The Inle Lake tribes were driven from land in the 16th century. They built their homes and established floating gardens on the lake. The lake has been polluted by the use of chemical fertilizer, and waste from the families and animals. This project will help the Intha people to establish environmentally friendly methods of gardening and to decrease the amount of chemical and human pollutants in the lake. The effects will be improvement in family health, and quality of crops and fish.
Over the years, Inle Lake has become badly polluted. Families with homes built over the water rely on "floating" gardens as their primary food source, but chemical fertilizers used to enhance crop growth have resulted in dangerous run off into the lake. The pollution is especially harmful to pregnant women and small children who have developed serious health problems, including "soft bone" disease, blindness, and skin lesions.
GCSF launched a pilot program which successfully trained twenty-five people were trained in innovative composting techniques, including breeding of eco worms, integrated the techiniques into the floating garden plots and ultimately increasing the quantity and quality of the food produced in the floating gardens environmentally fertilized.

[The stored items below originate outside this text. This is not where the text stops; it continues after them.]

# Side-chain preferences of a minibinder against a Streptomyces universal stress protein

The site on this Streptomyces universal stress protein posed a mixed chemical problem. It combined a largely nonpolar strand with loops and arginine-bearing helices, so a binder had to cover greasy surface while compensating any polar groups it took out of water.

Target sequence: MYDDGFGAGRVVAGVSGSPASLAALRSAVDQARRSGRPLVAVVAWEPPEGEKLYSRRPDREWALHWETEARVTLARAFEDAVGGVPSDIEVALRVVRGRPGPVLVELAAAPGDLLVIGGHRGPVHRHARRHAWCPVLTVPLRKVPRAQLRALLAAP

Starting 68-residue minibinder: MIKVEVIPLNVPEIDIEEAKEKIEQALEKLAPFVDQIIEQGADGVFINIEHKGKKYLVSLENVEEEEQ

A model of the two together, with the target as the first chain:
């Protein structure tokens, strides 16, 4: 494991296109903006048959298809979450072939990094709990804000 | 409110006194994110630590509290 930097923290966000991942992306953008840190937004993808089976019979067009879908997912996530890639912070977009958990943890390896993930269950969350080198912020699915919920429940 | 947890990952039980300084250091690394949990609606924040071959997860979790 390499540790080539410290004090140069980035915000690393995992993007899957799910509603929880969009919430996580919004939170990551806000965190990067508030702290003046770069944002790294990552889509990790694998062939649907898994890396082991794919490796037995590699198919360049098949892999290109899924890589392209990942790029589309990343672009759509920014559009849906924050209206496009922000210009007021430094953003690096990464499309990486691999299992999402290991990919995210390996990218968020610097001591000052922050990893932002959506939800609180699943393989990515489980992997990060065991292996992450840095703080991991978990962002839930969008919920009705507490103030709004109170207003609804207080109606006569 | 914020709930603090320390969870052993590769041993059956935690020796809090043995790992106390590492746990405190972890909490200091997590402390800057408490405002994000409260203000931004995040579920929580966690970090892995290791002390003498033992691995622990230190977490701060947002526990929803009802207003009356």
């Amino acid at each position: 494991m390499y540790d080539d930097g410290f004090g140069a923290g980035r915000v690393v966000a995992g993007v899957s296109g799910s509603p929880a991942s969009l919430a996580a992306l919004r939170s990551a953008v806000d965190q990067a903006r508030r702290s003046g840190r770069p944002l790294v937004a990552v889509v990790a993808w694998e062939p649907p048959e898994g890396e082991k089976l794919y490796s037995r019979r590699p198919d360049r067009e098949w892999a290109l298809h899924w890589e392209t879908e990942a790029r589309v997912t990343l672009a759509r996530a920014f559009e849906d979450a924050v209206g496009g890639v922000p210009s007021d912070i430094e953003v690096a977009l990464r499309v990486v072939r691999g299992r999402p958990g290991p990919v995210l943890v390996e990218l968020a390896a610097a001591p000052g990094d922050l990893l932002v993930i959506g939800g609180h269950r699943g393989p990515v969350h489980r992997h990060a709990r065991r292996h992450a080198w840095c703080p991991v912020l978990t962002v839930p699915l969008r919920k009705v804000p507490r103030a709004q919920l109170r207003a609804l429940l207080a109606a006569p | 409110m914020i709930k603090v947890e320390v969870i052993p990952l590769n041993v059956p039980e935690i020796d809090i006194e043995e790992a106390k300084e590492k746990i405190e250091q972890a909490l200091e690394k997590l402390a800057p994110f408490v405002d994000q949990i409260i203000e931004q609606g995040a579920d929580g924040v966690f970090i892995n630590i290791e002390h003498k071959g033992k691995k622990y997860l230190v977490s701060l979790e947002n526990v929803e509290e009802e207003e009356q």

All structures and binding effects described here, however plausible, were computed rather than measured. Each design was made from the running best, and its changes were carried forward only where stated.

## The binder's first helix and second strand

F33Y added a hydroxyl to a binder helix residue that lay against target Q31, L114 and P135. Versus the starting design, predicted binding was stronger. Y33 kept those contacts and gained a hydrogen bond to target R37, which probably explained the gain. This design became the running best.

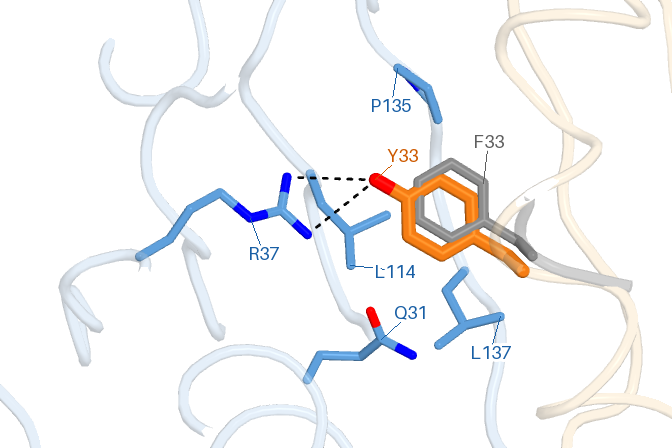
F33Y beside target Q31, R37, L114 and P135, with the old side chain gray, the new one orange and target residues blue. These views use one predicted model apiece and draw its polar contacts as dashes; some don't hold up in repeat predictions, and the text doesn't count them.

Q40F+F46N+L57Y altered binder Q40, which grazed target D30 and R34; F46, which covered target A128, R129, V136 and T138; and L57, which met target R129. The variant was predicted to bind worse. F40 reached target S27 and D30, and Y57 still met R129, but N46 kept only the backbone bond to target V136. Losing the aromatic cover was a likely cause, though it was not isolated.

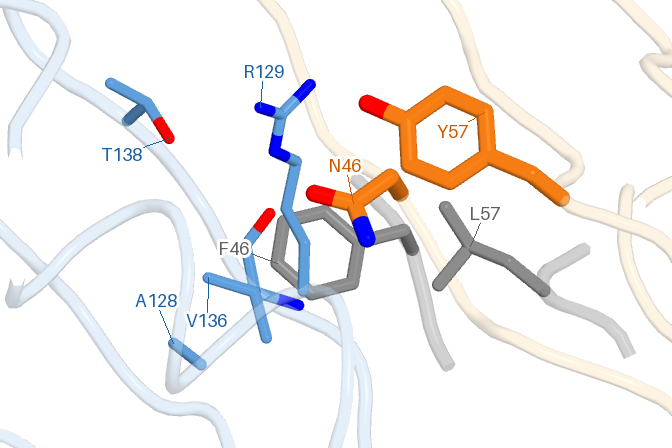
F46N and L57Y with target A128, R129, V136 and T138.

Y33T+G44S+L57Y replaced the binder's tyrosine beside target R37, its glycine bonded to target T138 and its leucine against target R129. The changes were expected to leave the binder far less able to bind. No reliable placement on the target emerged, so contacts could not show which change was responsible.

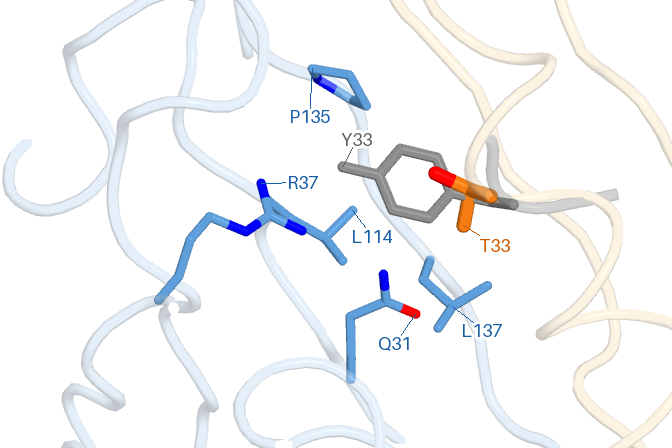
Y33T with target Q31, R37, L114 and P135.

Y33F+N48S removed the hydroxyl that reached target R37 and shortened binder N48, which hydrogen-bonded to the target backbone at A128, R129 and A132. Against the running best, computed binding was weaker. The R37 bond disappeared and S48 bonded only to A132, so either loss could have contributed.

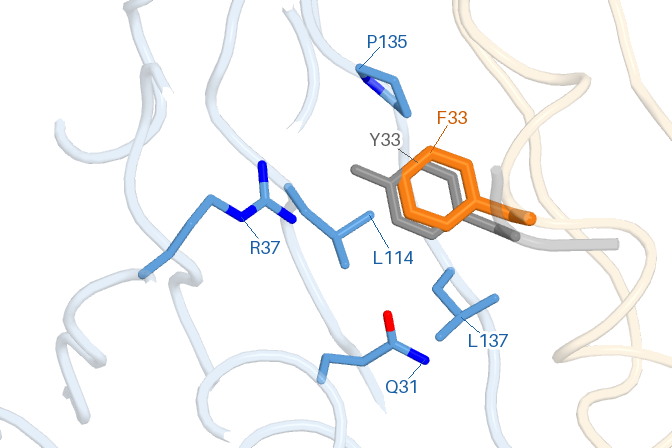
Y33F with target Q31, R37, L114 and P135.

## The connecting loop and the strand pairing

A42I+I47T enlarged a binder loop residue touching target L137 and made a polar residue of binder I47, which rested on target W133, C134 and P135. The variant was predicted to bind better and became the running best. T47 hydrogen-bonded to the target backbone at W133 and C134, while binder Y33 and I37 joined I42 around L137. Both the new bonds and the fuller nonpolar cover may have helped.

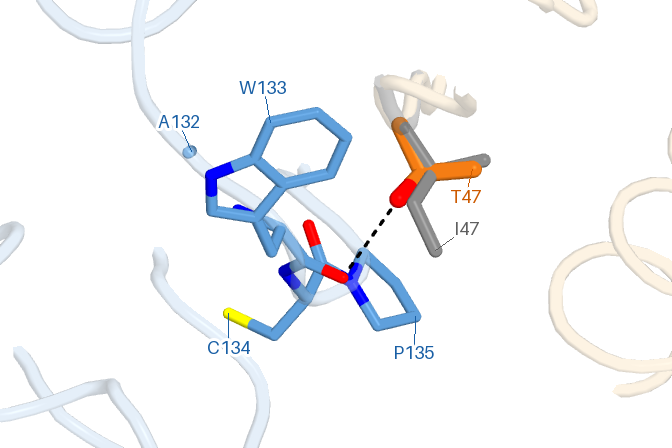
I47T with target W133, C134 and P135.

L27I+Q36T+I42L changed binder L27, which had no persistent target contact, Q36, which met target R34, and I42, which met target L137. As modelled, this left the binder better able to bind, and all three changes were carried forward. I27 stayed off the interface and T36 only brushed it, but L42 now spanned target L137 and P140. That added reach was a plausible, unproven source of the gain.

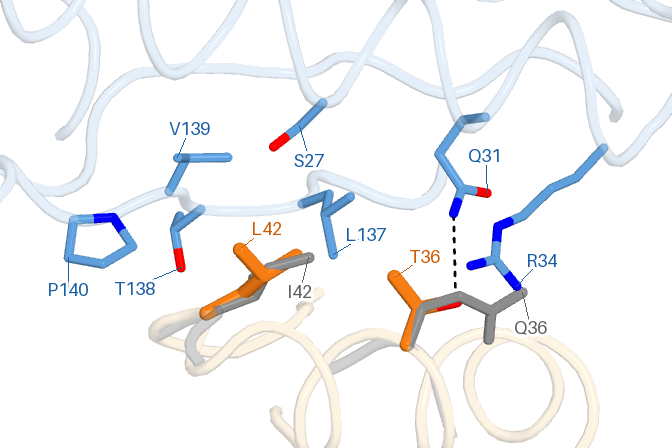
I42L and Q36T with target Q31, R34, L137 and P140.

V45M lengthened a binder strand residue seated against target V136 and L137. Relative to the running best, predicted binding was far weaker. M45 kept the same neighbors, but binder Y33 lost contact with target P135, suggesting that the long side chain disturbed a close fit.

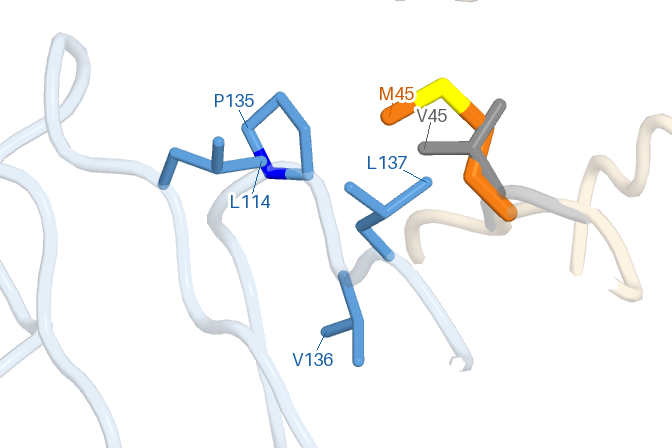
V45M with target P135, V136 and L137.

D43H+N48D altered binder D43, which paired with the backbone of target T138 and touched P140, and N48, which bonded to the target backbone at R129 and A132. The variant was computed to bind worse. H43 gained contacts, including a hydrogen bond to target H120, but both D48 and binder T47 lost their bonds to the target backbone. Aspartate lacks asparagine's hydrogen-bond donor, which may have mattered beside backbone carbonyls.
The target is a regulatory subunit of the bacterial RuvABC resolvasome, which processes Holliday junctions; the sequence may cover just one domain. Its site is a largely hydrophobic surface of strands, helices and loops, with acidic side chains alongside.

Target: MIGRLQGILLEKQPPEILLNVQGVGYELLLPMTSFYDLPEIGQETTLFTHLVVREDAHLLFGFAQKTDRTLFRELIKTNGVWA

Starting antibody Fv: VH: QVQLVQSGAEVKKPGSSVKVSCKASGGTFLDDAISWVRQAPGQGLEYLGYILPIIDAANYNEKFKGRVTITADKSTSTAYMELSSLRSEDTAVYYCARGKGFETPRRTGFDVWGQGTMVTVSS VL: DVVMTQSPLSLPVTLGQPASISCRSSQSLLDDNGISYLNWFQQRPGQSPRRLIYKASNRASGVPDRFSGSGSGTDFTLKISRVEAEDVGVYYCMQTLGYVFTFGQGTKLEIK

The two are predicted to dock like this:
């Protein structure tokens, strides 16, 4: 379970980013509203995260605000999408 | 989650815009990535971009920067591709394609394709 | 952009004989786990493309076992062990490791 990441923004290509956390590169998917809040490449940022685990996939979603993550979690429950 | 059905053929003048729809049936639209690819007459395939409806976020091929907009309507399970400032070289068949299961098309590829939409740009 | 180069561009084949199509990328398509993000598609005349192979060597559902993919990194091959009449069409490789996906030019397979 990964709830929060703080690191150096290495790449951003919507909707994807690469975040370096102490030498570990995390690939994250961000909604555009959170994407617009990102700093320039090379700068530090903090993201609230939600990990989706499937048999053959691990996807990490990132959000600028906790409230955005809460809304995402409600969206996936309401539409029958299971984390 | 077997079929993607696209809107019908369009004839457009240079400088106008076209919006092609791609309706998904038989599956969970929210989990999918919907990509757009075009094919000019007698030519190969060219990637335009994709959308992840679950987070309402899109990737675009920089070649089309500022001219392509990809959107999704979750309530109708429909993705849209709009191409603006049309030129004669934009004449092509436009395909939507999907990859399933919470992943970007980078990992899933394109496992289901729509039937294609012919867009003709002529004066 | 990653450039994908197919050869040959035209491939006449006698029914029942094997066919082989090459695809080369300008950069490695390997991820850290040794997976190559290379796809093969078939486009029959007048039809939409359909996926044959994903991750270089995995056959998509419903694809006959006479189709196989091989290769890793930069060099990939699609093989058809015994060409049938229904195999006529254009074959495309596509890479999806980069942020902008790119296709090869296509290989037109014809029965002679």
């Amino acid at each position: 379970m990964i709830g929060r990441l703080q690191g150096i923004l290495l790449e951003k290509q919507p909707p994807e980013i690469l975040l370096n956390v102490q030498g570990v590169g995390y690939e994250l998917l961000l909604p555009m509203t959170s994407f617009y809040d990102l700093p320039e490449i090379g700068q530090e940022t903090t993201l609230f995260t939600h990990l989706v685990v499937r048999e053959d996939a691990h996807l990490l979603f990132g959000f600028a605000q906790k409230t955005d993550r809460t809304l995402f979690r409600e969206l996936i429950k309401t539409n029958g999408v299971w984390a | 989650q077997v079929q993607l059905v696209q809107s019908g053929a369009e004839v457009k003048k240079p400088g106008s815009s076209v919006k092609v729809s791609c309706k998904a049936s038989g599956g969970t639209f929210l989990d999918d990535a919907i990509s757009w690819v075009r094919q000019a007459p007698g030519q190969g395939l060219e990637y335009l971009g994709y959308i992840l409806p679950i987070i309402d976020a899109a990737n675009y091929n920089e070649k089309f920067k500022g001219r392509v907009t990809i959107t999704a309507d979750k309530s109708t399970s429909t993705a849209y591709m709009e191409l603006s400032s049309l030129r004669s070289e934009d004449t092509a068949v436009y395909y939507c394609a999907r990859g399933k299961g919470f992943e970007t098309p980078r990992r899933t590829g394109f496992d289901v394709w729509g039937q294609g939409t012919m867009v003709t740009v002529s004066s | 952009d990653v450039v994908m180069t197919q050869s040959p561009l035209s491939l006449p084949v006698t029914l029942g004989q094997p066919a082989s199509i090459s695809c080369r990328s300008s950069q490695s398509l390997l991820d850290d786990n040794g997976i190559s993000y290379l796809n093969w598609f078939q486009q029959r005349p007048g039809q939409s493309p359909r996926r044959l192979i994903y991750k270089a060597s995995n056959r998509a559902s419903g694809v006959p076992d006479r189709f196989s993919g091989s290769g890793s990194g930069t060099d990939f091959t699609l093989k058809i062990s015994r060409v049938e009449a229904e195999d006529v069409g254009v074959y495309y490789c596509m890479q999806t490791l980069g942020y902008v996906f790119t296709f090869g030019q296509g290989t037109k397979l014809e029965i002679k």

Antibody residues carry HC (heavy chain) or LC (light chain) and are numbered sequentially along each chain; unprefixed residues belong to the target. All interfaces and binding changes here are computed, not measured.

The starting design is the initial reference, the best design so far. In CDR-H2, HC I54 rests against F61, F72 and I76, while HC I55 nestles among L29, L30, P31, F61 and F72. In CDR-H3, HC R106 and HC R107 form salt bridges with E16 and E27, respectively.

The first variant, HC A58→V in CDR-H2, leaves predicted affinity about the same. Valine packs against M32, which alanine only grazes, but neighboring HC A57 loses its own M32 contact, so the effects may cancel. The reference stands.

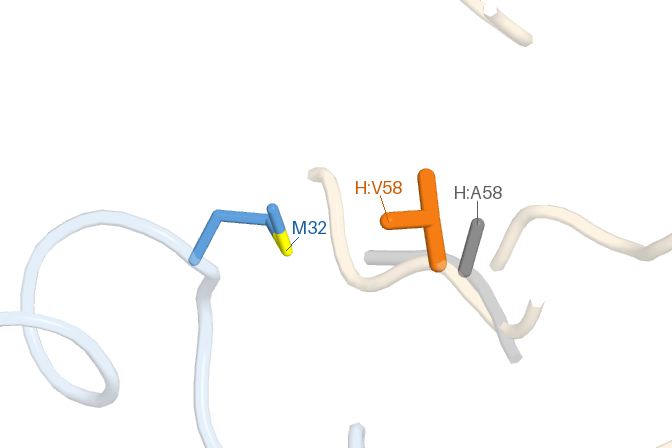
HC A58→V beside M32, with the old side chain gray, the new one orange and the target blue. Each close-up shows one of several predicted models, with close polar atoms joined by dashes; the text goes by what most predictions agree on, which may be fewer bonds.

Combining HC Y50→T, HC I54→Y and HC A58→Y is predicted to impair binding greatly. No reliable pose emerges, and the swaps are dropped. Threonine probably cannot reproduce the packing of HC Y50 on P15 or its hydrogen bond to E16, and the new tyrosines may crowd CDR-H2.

Expected Result at the end of the project implementation;. 25 persons trained with Vermi Composing Technology. 25 households provided with breeding vermi worms. Methods and procedures established to replicate the vermi agriculture methods to up to 100 family garden plots. As a result, the Inle Lake garden plots can be transformed from pollution generating plots to environmentally safe, sustainable agriculture, as a means of food production for the impoverished families.